* _INFORMATION GIVEN_

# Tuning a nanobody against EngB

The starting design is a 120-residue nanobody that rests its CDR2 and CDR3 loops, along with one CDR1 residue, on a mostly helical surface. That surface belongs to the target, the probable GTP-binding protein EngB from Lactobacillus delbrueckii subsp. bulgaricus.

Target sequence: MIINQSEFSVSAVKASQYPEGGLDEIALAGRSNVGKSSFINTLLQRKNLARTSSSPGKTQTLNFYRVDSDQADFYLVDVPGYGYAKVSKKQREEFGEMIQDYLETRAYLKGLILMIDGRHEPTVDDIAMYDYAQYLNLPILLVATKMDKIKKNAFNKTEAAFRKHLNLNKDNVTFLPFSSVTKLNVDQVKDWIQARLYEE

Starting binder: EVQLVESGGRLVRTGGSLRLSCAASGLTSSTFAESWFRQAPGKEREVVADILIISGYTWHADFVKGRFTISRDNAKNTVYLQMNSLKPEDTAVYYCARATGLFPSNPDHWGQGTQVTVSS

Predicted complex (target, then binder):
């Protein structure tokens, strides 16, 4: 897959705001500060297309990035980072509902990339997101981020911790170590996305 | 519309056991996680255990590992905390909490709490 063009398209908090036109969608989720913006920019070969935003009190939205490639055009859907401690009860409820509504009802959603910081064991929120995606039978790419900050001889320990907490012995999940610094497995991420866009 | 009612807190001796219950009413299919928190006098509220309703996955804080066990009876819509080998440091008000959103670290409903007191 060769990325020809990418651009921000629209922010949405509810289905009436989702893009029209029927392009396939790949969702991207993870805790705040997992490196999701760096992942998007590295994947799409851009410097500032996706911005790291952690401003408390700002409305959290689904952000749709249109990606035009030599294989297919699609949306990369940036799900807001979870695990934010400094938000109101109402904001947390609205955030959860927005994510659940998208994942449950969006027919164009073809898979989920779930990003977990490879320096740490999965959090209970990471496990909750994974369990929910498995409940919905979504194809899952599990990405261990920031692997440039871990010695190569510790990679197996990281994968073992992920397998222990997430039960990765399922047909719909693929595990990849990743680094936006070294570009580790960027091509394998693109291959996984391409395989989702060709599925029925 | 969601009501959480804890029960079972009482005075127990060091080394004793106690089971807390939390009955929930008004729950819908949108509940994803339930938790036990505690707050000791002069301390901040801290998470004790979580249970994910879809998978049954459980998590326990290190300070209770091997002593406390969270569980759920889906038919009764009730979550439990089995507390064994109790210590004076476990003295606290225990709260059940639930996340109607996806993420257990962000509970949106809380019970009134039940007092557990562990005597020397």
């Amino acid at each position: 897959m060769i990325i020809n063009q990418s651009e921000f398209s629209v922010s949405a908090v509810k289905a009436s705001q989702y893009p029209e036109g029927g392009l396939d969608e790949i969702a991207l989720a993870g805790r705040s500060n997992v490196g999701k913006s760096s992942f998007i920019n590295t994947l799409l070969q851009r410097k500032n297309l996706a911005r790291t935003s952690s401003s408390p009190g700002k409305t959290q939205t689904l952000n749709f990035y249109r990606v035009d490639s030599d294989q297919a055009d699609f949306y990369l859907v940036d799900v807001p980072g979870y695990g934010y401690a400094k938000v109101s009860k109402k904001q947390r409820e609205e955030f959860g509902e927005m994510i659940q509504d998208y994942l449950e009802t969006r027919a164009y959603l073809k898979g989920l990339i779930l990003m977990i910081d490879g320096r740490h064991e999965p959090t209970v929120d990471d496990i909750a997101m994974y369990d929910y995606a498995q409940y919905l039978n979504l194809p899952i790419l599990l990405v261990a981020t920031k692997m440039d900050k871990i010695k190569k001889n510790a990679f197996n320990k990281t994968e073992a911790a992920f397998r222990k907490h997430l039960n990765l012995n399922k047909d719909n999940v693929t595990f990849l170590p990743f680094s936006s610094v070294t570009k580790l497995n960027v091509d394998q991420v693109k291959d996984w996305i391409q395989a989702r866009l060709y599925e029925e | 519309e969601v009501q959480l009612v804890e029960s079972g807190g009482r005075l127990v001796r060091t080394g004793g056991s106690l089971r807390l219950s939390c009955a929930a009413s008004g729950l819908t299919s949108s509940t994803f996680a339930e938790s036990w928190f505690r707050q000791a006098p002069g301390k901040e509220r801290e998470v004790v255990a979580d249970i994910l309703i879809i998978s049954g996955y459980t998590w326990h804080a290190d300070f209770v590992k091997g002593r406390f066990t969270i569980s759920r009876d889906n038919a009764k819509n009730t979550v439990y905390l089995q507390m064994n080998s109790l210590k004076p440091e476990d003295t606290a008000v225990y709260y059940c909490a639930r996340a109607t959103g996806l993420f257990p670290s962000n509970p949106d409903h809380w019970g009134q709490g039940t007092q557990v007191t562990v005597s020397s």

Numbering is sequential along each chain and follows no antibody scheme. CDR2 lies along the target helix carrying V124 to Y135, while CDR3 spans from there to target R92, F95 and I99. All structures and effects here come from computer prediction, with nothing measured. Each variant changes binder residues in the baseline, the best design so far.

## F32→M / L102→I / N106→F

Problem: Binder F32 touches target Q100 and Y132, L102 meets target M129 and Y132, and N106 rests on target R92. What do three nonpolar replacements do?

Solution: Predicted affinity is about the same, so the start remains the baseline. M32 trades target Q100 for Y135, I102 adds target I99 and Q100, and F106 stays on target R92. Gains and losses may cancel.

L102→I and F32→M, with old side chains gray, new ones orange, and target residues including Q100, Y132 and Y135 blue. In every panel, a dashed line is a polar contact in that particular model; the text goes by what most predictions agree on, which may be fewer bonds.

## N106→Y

* _YOUR GOAL_
Please retype, with no changes, the lines that run from the first line of the entries to the line with "Predicted complex (target, then", both ends included.

* _WRITTEN RESPONSE_
# Tuning a nanobody against EngB

The starting design is a 120-residue nanobody that rests its CDR2 and CDR3 loops, along with one CDR1 residue, on a mostly helical surface. That surface belongs to the target, the probable GTP-binding protein EngB from Lactobacillus delbrueckii subsp. bulgaricus.

Target sequence: MIINQSEFSVSAVKASQYPEGGLDEIALAGRSNVGKSSFINTLLQRKNLARTSSSPGKTQTLNFYRVDSDQADFYLVDVPGYGYAKVSKKQREEFGEMIQDYLETRAYLKGLILMIDGRHEPTVDDIAMYDYAQYLNLPILLVATKMDKIKKNAFNKTEAAFRKHLNLNKDNVTFLPFSSVTKLNVDQVKDWIQARLYEE

Starting binder: EVQLVESGGRLVRTGGSLRLSCAASGLTSSTFAESWFRQAPGKEREVVADILIISGYTWHADFVKGRFTISRDNAKNTVYLQMNSLKPEDTAVYYCARATGLFPSNPDHWGQGTQVTVSS

Predicted complex (target, then binder):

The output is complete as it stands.